## REQUIREMENT
Could you find every line in the records below that contains the word "Lactococcus" and copy it?

## INPUT MATERIAL
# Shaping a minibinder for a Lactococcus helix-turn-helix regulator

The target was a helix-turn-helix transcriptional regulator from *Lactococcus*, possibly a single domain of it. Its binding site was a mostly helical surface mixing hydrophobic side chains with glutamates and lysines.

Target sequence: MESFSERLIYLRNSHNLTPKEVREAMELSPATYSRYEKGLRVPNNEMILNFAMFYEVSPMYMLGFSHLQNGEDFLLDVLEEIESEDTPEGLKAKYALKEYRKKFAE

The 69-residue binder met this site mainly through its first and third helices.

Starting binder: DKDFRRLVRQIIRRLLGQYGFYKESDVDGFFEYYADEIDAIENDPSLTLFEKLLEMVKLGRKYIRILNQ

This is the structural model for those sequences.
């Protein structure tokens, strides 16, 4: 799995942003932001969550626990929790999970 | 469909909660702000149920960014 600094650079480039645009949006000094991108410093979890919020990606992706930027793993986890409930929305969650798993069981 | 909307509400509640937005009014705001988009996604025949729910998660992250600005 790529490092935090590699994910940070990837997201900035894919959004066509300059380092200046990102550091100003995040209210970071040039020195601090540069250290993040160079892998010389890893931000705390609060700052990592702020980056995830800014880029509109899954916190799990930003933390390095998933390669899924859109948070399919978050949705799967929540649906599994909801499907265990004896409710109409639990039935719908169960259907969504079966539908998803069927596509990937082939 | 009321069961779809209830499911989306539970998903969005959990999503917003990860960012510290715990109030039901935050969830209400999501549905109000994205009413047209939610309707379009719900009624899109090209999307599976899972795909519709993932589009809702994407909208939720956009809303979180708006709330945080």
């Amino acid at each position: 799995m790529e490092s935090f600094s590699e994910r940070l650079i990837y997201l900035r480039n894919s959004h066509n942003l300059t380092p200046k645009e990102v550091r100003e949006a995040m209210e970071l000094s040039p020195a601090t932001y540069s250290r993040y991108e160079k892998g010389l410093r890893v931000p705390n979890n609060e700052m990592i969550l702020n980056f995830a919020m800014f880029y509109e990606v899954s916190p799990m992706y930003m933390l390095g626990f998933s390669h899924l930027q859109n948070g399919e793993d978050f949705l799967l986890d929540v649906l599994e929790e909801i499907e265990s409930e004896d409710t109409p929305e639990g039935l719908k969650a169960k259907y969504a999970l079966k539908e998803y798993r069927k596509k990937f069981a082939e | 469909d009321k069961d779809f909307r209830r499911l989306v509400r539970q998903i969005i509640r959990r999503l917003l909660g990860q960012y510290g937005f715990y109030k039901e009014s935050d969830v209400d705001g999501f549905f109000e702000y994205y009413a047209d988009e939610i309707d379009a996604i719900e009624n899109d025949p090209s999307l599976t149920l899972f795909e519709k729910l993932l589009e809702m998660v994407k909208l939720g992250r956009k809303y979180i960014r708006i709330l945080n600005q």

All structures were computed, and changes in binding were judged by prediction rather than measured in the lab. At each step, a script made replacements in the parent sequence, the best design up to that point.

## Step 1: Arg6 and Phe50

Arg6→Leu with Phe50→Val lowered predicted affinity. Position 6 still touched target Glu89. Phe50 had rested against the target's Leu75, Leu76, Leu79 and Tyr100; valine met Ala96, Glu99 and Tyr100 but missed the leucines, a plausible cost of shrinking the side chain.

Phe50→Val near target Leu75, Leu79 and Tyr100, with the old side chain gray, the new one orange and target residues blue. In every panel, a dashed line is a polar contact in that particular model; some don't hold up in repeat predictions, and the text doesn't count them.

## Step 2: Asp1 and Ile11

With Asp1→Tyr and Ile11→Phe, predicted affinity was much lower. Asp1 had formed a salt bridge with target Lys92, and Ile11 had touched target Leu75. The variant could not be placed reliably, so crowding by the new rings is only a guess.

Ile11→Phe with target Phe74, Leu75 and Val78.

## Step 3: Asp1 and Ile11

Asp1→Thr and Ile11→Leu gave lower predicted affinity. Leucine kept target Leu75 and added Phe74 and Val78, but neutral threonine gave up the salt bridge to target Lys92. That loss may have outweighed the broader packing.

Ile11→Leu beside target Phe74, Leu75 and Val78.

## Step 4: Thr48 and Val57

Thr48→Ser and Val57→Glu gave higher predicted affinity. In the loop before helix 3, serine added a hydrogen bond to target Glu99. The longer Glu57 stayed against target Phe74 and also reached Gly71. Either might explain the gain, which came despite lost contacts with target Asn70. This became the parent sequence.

## PROBLEM SOLUTION
# Shaping a minibinder for a Lactococcus helix-turn-helix regulator
The target was a helix-turn-helix transcriptional regulator from *Lactococcus*, possibly a single domain of it. Its binding site was a mostly helical surface mixing hydrophobic side chains with glutamates and lysines.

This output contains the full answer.